With the pictures left out, write out exactly the lines of the listing below that run from the line with "structure tokens, strides" through the line with "Binder edits M38Q".

--- Given data ---

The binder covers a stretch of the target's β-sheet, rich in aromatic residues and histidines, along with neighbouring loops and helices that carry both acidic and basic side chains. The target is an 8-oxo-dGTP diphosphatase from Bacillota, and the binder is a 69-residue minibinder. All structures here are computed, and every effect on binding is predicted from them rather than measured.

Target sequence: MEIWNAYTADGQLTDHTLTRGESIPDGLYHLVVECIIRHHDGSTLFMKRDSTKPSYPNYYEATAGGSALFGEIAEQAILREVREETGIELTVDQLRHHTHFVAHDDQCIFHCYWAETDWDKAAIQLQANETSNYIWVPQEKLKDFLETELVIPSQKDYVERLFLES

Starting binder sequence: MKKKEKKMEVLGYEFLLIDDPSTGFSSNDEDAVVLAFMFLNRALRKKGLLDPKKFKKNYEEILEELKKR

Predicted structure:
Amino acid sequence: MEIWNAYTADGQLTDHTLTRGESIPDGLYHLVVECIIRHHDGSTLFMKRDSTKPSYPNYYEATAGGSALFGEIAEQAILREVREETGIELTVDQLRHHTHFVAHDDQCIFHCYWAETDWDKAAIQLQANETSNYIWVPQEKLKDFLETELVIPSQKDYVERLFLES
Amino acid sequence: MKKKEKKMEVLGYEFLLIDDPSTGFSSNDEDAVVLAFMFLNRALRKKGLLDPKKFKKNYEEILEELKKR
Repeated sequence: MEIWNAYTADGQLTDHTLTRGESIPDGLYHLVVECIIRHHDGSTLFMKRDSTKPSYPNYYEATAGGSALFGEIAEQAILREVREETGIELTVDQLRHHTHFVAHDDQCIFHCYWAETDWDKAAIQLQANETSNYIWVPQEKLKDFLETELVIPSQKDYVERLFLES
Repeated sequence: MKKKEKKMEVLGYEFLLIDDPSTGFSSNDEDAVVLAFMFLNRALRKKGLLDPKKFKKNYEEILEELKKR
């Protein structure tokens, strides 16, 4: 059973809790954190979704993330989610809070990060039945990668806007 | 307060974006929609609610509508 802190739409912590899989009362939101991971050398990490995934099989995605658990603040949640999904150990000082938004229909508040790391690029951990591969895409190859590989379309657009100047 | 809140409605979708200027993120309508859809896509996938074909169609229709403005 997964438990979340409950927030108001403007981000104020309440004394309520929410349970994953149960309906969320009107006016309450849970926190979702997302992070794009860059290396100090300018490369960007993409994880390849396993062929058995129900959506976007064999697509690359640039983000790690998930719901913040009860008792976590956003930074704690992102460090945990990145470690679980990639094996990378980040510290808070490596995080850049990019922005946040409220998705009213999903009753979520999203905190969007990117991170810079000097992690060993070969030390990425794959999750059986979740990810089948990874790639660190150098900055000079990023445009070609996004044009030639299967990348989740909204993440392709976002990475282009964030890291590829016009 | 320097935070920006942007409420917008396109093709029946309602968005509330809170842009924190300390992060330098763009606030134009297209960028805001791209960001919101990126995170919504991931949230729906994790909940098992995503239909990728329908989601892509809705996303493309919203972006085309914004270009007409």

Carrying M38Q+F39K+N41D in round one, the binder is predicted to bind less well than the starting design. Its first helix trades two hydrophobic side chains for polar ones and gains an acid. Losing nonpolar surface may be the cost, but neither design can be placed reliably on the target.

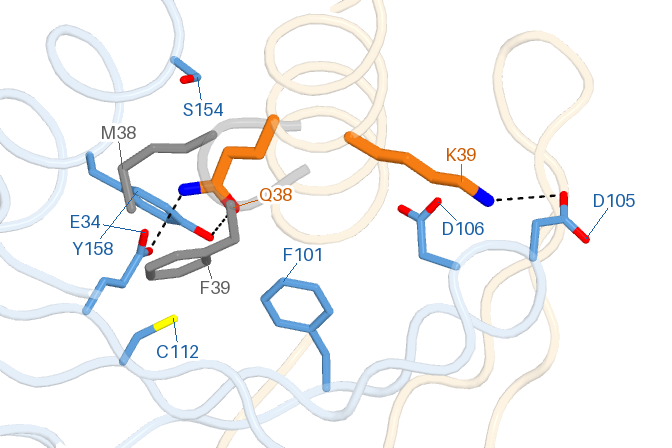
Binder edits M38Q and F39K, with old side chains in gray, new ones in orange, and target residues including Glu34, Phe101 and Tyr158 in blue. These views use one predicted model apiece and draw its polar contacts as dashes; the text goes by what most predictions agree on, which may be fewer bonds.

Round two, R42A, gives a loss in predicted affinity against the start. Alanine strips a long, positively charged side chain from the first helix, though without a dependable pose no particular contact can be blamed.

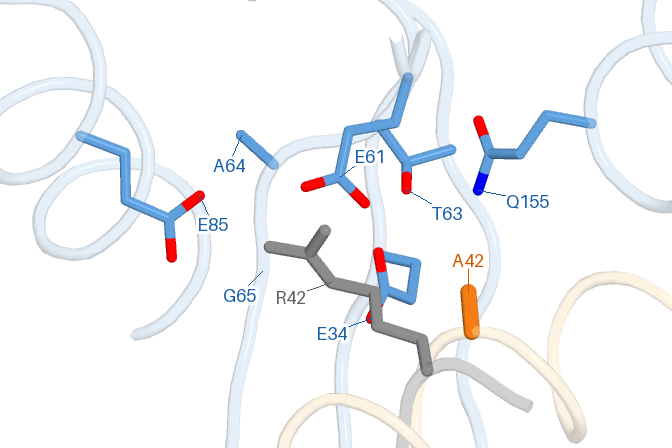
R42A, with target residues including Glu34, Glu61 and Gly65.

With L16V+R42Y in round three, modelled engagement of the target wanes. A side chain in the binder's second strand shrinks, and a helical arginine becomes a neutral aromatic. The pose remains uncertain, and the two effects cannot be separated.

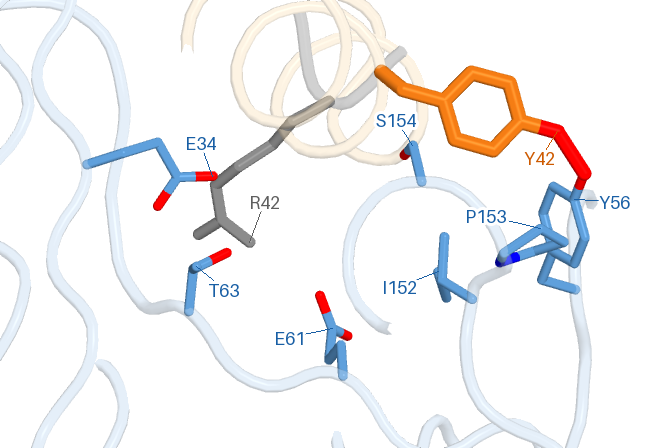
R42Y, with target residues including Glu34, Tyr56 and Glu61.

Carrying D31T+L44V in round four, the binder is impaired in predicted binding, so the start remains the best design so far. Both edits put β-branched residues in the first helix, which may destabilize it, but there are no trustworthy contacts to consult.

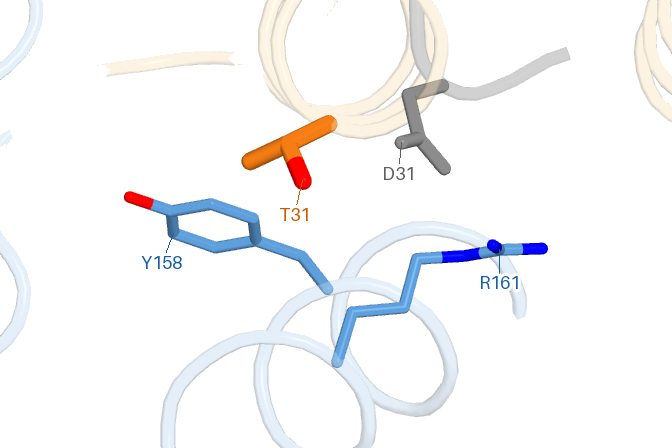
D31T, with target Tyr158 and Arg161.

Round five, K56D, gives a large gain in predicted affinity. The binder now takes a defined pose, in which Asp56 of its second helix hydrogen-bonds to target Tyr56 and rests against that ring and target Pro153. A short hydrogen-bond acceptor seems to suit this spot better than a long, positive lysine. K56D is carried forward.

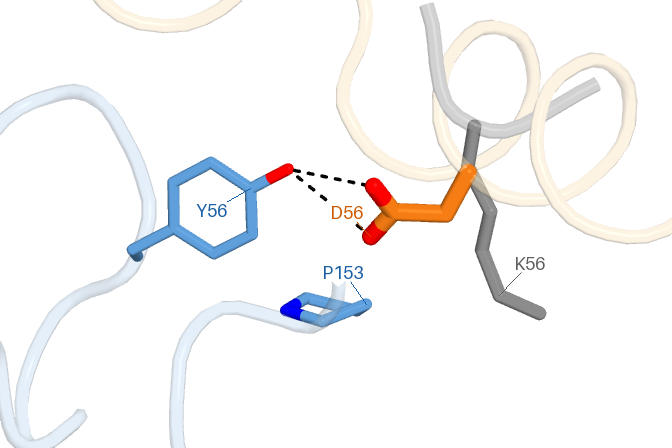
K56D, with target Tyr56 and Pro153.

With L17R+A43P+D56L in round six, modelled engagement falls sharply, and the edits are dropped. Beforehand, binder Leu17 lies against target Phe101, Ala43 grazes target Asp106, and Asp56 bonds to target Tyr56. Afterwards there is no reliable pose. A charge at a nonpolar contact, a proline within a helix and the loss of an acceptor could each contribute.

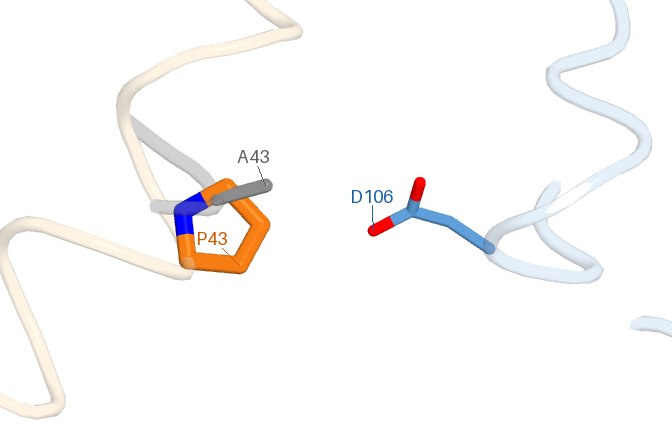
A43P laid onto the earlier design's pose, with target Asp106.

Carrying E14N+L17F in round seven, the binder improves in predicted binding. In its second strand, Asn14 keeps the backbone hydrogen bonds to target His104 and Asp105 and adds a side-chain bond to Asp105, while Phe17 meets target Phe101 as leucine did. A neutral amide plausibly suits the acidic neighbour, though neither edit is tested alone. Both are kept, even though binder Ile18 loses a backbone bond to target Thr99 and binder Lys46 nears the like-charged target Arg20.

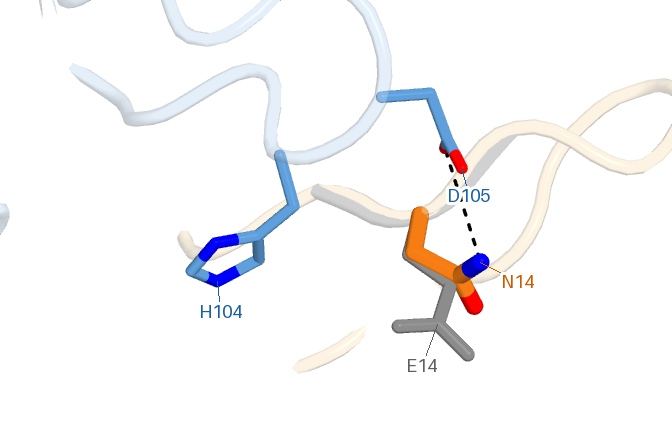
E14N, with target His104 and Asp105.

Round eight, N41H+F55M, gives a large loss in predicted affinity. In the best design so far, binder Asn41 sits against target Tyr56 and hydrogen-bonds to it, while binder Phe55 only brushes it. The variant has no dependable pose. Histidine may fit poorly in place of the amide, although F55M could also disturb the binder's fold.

---

[Reply to the exercise]:
């Protein structure tokens, strides 16, 4: 059973809790954190979704993330989610809070990060039945990668806007 | 307060974006929609609610509508 802190739409912590899989009362939101991971050398990490995934099989995605658990603040949640999904150990000082938004229909508040790391690029951990591969895409190859590989379309657009100047 | 809140409605979708200027993120309508859809896509996938074909169609229709403005 997964438990979340409950927030108001403007981000104020309440004394309520929410349970994953149960309906969320009107006016309450849970926190979702997302992070794009860059290396100090300018490369960007993409994880390849396993062929058995129900959506976007064999697509690359640039983000790690998930719901913040009860008792976590956003930074704690992102460090945990990145470690679980990639094996990378980040510290808070490596995080850049990019922005946040409220998705009213999903009753979520999203905190969007990117991170810079000097992690060993070969030390990425794959999750059986979740990810089948990874790639660190150098900055000079990023445009070609996004044009030639299967990348989740909204993440392709976002990475282009964030890291590829016009 | 320097935070920006942007409420917008396109093709029946309602968005509330809170842009924190300390992060330098763009606030134009297209960028805001791209960001919101990126995170919504991931949230729906994790909940098992995503239909990728329908989601892509809705996303493309919203972006085309914004270009007409």

Carrying M38Q+F39K+N41D in round one, the binder is predicted to bind less well than the starting design. Its first helix trades two hydrophobic side chains for polar ones and gains an acid. Losing nonpolar surface may be the cost, but neither design can be placed reliably on the target.

Binder edits M38Q and F39K, with old side chains in gray, new ones in orange, and target residues including Glu34, Phe101 and Tyr158 in blue. These views use one predicted model apiece and draw its polar contacts as dashes; the text goes by what most predictions agree on, which may be fewer bonds.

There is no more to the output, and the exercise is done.